**Information supplied**
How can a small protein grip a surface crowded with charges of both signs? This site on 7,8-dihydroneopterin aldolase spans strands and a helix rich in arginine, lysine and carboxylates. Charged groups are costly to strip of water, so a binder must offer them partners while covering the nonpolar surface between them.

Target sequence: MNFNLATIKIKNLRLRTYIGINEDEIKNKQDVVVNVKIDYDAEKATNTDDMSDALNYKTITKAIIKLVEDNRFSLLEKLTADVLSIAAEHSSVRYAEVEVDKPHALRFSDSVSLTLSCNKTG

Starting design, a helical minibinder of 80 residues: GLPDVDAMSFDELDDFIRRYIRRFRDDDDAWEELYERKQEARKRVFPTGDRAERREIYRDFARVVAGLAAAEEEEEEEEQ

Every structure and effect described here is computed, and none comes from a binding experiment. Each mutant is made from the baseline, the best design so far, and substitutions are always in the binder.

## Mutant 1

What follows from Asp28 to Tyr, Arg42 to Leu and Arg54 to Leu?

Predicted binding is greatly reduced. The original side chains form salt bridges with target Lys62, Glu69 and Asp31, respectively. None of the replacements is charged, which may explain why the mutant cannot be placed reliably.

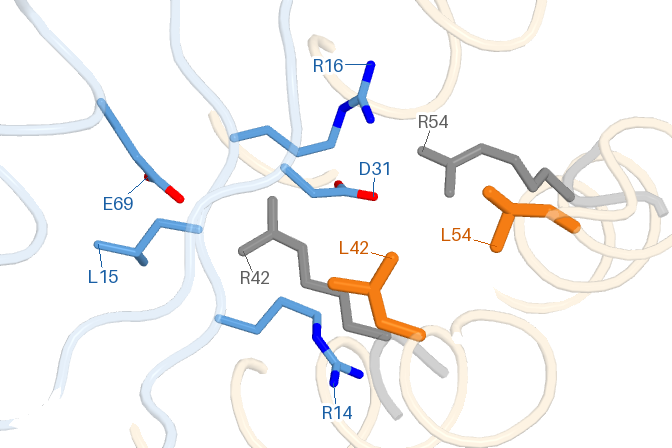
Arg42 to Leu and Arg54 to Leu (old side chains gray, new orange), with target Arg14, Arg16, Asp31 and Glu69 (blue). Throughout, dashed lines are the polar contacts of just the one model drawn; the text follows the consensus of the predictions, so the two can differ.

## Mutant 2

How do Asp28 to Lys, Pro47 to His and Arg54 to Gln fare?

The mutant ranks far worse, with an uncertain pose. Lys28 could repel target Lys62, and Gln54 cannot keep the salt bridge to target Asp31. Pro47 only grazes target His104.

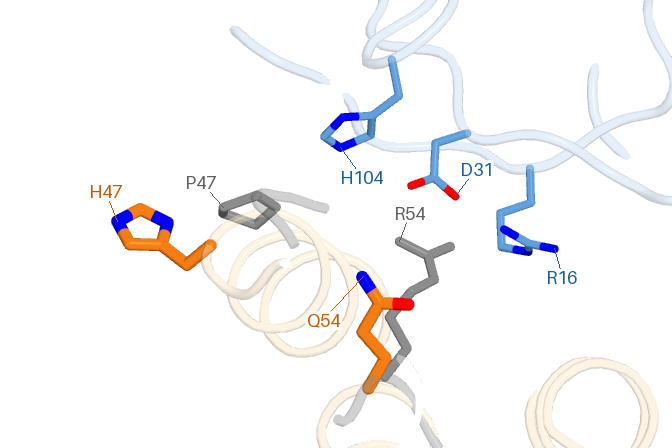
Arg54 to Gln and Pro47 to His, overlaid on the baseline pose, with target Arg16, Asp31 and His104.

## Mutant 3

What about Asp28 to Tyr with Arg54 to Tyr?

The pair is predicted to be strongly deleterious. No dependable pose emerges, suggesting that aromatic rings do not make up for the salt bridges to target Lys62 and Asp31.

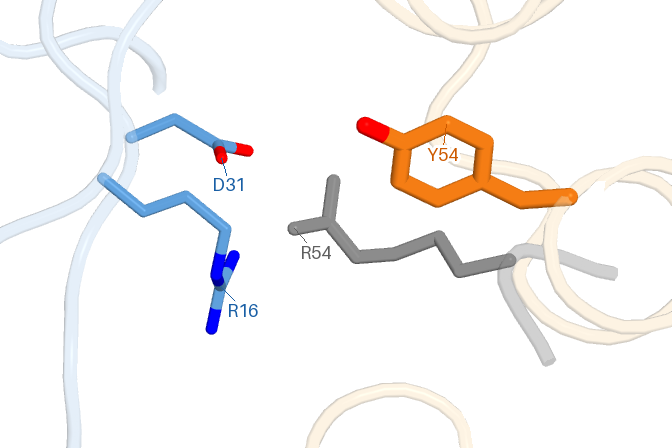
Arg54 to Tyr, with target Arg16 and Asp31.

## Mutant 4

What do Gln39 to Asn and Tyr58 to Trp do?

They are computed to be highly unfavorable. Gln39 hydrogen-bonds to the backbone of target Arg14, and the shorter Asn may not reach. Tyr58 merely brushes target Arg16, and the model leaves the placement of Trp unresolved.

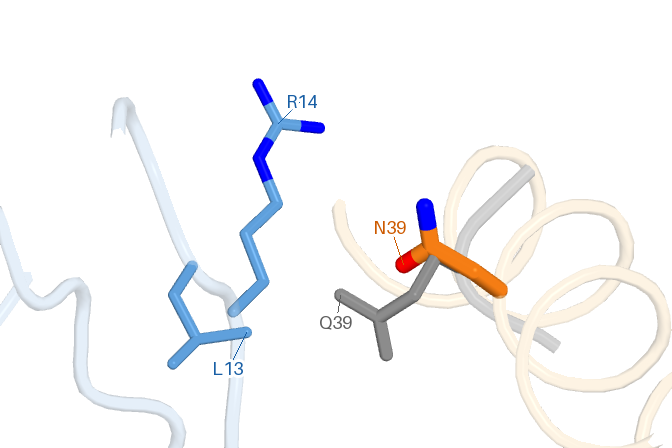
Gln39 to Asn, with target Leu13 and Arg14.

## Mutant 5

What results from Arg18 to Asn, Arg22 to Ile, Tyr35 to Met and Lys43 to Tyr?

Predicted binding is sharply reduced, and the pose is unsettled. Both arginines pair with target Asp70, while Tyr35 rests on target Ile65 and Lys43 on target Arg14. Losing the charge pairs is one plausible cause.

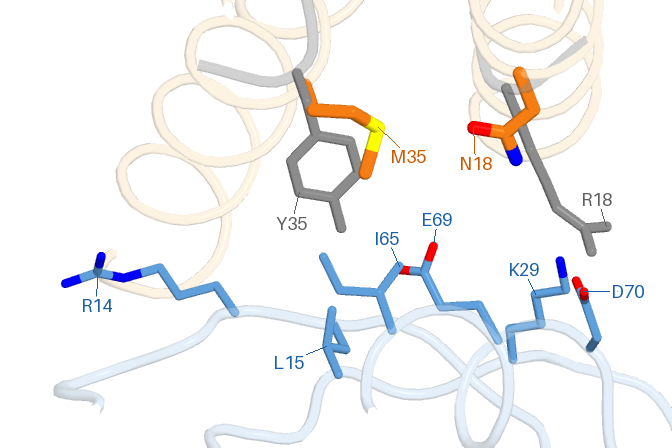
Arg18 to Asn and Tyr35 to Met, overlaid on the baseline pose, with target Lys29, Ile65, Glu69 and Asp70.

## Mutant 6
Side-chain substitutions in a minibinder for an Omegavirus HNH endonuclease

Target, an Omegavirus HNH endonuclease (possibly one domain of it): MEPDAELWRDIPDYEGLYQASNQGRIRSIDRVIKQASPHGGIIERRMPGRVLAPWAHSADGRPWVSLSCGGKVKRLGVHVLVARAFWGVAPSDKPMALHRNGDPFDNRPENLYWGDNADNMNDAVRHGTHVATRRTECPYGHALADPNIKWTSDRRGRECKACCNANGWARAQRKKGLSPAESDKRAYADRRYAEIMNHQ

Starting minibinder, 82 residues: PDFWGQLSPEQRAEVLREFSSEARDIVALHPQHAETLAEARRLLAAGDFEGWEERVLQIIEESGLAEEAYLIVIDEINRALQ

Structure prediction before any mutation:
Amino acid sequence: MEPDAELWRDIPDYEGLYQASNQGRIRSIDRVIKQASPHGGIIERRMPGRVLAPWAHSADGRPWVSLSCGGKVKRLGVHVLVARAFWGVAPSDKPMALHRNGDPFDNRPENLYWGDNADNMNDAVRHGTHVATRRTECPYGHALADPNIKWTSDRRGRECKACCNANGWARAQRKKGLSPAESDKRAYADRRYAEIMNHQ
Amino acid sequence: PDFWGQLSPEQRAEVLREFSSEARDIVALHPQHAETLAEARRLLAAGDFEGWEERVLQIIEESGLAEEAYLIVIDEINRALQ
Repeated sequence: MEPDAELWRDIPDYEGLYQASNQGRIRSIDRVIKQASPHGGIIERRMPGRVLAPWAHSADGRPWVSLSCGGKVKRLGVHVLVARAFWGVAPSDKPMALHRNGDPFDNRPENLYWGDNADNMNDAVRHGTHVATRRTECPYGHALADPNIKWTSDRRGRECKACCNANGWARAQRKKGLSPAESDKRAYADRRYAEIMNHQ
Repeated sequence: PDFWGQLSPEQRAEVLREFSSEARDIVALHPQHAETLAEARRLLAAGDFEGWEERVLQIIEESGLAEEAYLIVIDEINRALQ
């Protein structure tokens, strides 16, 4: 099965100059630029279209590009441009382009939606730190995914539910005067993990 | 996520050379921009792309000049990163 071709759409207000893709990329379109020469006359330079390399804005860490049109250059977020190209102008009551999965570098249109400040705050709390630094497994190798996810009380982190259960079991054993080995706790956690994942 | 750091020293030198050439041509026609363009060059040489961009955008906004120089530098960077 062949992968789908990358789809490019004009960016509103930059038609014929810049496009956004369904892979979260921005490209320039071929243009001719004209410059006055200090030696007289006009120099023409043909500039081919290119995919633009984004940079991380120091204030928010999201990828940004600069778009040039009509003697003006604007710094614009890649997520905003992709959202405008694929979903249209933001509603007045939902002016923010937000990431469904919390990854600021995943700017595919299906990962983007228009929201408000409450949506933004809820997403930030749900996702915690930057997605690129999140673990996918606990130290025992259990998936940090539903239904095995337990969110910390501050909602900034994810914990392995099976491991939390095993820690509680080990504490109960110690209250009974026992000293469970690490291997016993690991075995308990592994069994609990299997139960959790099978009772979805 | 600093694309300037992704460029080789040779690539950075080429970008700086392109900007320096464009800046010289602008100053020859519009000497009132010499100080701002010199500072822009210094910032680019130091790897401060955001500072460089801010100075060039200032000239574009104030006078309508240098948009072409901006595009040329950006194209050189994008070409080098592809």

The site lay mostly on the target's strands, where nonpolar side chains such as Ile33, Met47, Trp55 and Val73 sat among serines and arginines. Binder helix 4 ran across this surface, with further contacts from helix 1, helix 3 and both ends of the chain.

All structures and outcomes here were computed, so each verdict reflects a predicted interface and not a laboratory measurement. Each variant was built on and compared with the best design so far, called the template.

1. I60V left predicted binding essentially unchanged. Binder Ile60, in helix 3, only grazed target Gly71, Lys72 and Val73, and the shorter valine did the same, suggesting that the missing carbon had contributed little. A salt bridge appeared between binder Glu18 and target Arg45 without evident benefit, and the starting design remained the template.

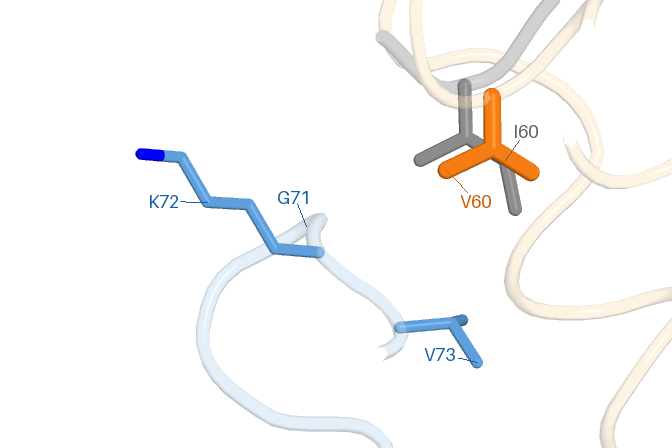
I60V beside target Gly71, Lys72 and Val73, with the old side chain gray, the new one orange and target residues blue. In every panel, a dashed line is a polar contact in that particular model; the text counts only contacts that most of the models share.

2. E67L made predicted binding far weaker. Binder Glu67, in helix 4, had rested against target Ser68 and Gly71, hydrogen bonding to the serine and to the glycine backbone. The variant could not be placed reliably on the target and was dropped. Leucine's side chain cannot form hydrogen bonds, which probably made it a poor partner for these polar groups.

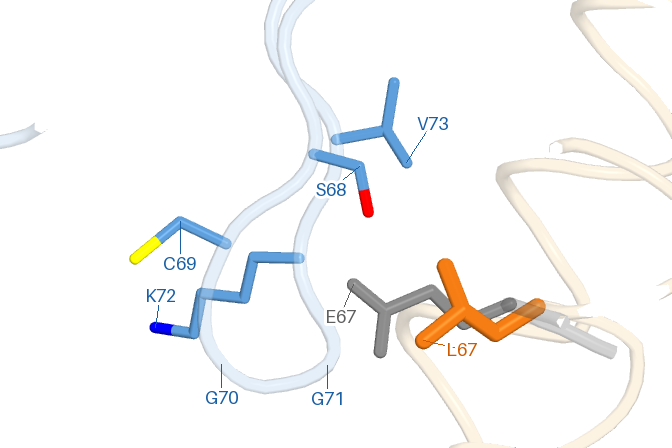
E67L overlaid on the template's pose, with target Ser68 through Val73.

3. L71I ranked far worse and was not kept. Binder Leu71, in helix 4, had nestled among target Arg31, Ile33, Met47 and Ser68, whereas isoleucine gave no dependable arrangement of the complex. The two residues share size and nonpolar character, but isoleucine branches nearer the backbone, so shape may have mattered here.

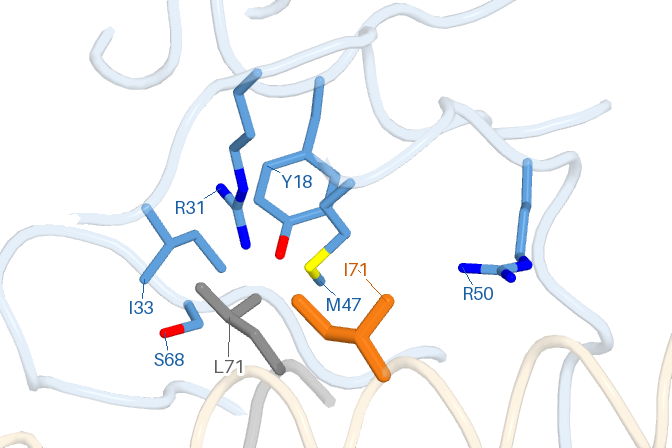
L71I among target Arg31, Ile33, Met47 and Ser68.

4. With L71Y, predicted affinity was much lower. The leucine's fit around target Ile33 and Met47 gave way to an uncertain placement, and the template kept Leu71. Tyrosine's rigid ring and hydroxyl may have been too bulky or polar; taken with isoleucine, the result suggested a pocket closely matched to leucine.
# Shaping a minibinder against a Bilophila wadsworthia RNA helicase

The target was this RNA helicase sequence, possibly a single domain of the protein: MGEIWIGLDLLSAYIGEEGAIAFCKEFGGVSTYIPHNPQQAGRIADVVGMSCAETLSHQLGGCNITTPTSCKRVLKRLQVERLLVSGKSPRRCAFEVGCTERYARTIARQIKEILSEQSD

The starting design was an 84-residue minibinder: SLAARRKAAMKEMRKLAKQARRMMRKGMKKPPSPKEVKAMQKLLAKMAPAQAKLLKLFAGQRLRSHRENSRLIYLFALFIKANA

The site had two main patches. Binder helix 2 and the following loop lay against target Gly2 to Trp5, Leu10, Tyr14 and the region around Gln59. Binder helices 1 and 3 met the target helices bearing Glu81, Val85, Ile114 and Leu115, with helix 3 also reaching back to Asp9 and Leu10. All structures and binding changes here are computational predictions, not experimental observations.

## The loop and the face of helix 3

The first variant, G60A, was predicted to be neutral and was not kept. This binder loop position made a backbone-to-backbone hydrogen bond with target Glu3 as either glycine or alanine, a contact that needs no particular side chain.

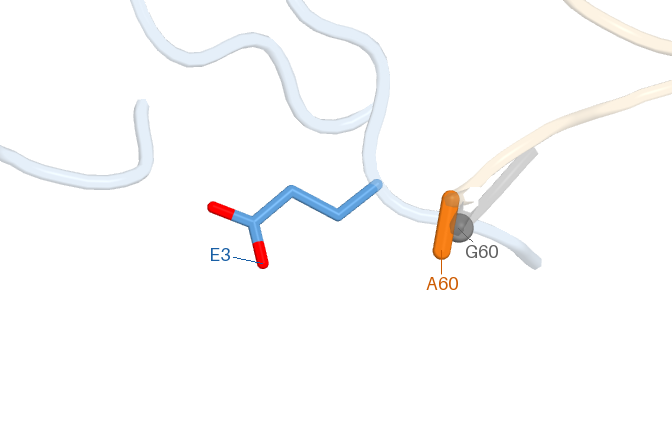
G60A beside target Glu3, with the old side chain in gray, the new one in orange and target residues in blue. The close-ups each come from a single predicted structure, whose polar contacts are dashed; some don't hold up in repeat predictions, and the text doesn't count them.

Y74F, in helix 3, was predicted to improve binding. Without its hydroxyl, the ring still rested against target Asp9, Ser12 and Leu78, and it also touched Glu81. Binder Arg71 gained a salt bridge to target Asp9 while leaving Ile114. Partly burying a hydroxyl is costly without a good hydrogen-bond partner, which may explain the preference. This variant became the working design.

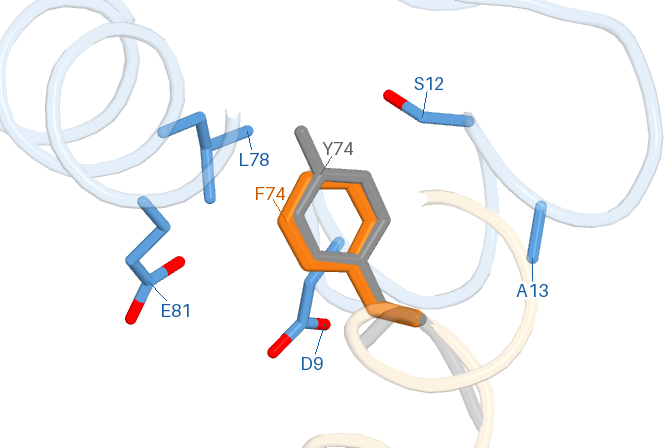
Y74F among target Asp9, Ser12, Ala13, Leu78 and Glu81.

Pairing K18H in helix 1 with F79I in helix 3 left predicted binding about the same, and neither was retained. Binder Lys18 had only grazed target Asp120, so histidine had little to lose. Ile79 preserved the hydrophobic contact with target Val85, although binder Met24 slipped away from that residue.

**Work task**
Work out how many lines in the data hold the word "arginines"; reply with the number alone.

**Solution for this task**
2